The HOS rules do not guarantee that a driver will get good sleep. Here are some tips to help drivers sleep better and stay safer.

  • Keep regular sleep hours. Going to bed and getting up roughly at the same time every day will help program your body to sleep better.
  • Park your truck in a safe, quiet area.
  • Block out all light. Use a sleep mask if you cannot keep the sleeping compartment truly dark.
  • Use earplugs or a white noise machine to block out annoying noises.
  • Set your phone to ‘do not disturb’ or to ring only for the most important contacts.
  • Keep the temperature in your cab at a comfortable setting for you.
  • Make sure your bed is comfortable - think about upgrading or replacing the mattress in your sleeper if it’s old and uncomfortable.
  • Get regular exercise, walk, go to the gym. However, do not exercise vigorously before bedtime. Running or going to the gym before bed may actually keep you up.
  • Cut down on caffeine; do not drink tea, coffee, energy drinks or colas in the evening.
  • Too much food or alcohol, especially at night, can interrupt sleep patterns.

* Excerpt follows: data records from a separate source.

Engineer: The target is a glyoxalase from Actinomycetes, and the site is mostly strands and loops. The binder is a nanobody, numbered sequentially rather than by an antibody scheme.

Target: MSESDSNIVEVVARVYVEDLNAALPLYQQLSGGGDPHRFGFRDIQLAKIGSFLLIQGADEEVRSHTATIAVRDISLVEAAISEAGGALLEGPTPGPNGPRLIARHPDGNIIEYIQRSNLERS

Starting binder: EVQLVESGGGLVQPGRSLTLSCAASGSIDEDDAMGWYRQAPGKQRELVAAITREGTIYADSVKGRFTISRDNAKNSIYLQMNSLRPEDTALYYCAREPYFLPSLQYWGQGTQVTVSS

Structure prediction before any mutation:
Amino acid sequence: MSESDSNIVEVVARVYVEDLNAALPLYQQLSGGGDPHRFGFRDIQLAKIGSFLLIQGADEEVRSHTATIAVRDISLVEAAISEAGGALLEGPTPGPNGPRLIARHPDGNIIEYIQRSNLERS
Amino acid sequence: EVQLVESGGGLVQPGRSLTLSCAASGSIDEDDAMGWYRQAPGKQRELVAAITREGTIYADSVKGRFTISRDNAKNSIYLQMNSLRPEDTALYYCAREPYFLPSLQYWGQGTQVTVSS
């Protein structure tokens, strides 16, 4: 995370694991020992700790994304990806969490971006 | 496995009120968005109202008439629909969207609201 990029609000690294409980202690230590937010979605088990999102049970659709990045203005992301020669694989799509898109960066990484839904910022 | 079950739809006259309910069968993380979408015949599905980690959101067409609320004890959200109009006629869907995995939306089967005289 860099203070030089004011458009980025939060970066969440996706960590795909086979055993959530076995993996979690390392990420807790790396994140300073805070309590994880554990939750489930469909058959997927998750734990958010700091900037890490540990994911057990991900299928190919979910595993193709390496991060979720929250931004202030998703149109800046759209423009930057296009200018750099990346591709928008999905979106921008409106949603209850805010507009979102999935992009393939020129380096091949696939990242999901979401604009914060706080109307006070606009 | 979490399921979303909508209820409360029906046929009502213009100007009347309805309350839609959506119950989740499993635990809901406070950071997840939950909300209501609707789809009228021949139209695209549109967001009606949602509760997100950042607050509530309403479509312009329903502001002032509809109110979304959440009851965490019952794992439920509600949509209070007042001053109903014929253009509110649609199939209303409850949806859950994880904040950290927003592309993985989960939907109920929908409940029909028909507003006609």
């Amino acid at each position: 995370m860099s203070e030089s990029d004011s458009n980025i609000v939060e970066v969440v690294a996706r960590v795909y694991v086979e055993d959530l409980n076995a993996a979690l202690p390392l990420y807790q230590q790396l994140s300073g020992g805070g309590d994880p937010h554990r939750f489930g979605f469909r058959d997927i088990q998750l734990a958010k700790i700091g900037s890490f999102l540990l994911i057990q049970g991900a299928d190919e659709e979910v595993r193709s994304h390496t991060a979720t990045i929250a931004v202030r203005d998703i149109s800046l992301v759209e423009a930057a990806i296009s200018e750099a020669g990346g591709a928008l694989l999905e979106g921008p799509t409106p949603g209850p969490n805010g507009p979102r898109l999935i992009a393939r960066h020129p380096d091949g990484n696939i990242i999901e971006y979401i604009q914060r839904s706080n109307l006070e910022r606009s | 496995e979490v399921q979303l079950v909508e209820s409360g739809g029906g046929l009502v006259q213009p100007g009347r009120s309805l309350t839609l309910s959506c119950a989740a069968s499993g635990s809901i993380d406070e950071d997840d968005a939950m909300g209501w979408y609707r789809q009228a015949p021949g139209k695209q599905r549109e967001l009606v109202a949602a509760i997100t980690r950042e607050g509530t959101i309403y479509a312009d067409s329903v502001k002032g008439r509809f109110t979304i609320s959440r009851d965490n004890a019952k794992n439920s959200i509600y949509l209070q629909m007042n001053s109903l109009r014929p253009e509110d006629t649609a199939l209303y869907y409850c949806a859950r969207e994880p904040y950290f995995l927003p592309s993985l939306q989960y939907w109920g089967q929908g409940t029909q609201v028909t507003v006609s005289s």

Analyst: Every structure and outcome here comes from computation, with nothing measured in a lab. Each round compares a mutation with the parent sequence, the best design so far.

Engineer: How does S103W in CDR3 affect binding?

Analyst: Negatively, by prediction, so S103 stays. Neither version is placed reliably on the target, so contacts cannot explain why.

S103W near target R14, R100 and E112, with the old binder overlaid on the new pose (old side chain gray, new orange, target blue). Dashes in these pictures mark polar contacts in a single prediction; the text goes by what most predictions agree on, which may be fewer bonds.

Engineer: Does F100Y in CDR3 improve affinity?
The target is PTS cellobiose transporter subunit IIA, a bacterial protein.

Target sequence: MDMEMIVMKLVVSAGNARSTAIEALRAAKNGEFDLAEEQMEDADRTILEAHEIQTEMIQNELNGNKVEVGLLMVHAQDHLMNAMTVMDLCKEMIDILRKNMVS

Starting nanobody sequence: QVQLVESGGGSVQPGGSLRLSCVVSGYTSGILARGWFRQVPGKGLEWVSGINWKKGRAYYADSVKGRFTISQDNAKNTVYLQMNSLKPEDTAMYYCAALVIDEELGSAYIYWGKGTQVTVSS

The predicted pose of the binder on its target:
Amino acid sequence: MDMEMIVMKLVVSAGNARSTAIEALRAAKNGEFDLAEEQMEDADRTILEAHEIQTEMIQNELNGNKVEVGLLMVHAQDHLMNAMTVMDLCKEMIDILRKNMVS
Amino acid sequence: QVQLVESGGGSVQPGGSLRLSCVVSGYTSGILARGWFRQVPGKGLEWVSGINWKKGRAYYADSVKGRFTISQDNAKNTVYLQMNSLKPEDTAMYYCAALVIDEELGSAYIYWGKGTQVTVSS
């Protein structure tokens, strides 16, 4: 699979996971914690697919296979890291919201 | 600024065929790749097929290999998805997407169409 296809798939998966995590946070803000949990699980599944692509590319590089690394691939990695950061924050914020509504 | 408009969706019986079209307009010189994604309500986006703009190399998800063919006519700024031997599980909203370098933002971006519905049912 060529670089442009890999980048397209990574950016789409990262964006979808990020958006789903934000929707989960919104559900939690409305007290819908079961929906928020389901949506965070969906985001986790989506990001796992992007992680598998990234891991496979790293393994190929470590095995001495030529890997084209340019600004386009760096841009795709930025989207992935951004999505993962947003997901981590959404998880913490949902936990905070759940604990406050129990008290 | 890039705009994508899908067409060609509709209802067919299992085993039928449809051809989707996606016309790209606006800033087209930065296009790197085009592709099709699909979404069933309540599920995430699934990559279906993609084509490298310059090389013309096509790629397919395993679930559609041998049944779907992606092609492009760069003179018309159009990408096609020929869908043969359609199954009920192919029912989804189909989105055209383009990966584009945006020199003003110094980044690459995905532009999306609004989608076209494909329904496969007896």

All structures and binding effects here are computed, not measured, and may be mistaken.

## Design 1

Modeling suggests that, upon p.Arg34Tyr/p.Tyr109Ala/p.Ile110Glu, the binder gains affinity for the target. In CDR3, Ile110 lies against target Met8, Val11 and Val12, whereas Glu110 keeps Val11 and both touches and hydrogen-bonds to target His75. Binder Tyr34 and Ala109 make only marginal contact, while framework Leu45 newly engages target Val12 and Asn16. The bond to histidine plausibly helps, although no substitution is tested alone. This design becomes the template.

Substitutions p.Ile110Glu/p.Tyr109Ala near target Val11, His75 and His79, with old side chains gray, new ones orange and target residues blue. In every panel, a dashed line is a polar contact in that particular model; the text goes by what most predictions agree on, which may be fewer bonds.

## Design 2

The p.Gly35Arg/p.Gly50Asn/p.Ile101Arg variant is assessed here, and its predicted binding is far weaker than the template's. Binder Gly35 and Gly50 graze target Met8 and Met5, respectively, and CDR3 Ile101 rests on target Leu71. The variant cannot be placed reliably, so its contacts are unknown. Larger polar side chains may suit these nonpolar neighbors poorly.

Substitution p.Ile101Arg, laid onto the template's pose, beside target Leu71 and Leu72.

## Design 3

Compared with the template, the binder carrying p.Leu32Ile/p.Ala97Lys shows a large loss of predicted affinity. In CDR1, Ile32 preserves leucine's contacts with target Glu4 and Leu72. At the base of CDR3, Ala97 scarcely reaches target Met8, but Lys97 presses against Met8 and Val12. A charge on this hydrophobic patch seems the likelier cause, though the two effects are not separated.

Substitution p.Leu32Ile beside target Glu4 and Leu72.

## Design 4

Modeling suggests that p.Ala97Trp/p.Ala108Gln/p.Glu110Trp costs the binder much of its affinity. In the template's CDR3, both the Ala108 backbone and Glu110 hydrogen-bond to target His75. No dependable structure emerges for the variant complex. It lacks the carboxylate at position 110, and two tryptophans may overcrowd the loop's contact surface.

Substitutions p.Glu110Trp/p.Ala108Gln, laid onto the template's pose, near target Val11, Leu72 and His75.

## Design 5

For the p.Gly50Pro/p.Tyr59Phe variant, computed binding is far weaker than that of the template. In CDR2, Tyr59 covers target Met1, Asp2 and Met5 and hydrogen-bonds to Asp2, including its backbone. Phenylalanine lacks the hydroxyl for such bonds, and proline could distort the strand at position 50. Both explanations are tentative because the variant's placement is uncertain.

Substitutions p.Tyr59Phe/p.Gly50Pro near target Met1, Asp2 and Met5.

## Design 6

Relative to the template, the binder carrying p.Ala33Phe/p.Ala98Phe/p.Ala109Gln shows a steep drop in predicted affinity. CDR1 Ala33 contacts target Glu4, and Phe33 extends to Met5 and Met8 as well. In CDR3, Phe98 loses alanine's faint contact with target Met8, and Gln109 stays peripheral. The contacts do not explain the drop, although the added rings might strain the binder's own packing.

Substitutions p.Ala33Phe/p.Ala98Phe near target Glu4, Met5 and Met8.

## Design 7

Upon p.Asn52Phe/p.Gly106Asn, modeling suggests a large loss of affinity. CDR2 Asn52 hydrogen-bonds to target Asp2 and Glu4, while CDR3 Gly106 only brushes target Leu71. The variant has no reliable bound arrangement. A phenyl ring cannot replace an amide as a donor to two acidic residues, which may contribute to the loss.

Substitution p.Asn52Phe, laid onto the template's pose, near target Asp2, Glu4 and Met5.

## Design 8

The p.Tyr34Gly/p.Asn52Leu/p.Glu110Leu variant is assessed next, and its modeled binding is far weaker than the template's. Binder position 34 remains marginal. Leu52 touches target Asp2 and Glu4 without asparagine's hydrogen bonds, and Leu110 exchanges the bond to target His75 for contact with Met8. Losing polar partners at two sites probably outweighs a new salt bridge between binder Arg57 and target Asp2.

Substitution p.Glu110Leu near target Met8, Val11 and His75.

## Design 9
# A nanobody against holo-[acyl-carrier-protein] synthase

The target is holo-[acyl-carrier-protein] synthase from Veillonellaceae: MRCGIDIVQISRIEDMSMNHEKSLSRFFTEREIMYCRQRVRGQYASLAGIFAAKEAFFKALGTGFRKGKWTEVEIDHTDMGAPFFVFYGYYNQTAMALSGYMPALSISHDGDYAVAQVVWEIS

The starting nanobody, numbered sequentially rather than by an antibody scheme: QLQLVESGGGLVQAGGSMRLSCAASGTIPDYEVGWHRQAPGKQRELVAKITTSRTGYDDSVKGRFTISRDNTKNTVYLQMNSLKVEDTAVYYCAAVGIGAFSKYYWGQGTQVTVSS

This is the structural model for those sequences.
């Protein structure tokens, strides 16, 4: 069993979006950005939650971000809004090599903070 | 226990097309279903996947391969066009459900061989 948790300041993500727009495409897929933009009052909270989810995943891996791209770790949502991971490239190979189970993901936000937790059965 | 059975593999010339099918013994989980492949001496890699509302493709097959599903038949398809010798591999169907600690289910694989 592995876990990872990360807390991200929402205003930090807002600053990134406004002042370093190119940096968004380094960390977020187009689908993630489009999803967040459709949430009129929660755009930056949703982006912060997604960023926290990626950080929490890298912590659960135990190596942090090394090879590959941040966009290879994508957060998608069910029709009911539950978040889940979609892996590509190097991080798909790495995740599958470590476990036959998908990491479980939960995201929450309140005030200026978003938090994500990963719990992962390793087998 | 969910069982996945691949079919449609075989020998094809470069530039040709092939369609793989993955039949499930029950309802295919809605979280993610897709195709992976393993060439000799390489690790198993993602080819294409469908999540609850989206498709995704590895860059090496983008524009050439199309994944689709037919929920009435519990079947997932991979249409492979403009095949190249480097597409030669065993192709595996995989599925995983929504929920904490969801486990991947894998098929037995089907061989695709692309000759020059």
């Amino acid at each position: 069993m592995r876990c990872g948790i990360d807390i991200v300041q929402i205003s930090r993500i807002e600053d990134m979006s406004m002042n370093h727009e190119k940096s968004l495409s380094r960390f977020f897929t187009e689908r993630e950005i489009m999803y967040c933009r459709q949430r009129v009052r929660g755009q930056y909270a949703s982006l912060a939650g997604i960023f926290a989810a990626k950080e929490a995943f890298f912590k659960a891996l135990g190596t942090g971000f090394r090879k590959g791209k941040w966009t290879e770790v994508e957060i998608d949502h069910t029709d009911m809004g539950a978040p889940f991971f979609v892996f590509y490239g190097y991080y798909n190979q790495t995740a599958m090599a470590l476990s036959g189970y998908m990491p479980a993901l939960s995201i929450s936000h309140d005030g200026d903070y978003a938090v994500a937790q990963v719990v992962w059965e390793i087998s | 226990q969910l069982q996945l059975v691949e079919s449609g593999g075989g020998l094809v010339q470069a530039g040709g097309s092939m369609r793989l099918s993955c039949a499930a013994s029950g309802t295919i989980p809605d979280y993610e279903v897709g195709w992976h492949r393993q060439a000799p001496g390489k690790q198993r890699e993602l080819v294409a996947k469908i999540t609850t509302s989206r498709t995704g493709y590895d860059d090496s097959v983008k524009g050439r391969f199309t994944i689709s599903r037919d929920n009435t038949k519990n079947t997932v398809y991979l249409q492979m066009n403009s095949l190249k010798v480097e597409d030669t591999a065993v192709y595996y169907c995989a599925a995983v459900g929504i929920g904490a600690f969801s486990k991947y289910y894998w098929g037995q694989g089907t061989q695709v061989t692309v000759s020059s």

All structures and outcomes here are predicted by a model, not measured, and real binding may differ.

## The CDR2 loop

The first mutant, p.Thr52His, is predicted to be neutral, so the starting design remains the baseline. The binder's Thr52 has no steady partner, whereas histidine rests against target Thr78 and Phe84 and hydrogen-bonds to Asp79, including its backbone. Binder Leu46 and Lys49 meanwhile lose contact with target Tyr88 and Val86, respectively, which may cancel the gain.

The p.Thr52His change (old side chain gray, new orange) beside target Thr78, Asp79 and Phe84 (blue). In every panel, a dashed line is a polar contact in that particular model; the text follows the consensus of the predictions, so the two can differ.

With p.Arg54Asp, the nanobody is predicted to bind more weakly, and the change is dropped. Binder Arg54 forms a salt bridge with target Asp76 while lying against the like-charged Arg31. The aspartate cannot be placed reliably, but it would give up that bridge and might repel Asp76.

  • Don’t smoke before bedtime, nicotine is a stimulant.
  • Try to relax before going to bed, meditate or read.
  • Write it out. If you lie in bed thinking of all the things you have to do the next day, you will not sleep. Take time before bed to write out your next day’s schedule and plans then, be done with it. The aim here is to avoid overthinking while you’re trying to fall asleep.
  • If you cannot fall asleep.  Don't force it, get up and do something you find relaxing until you feel sleepy again. Then, go back to bed.

Sleep is a serious issue, especially with commercial drivers. Staying alert, not driving drowsy and being on top of your game is a must so that you and all those who share the road with you can get home safe. Take responsibility and get some sleep.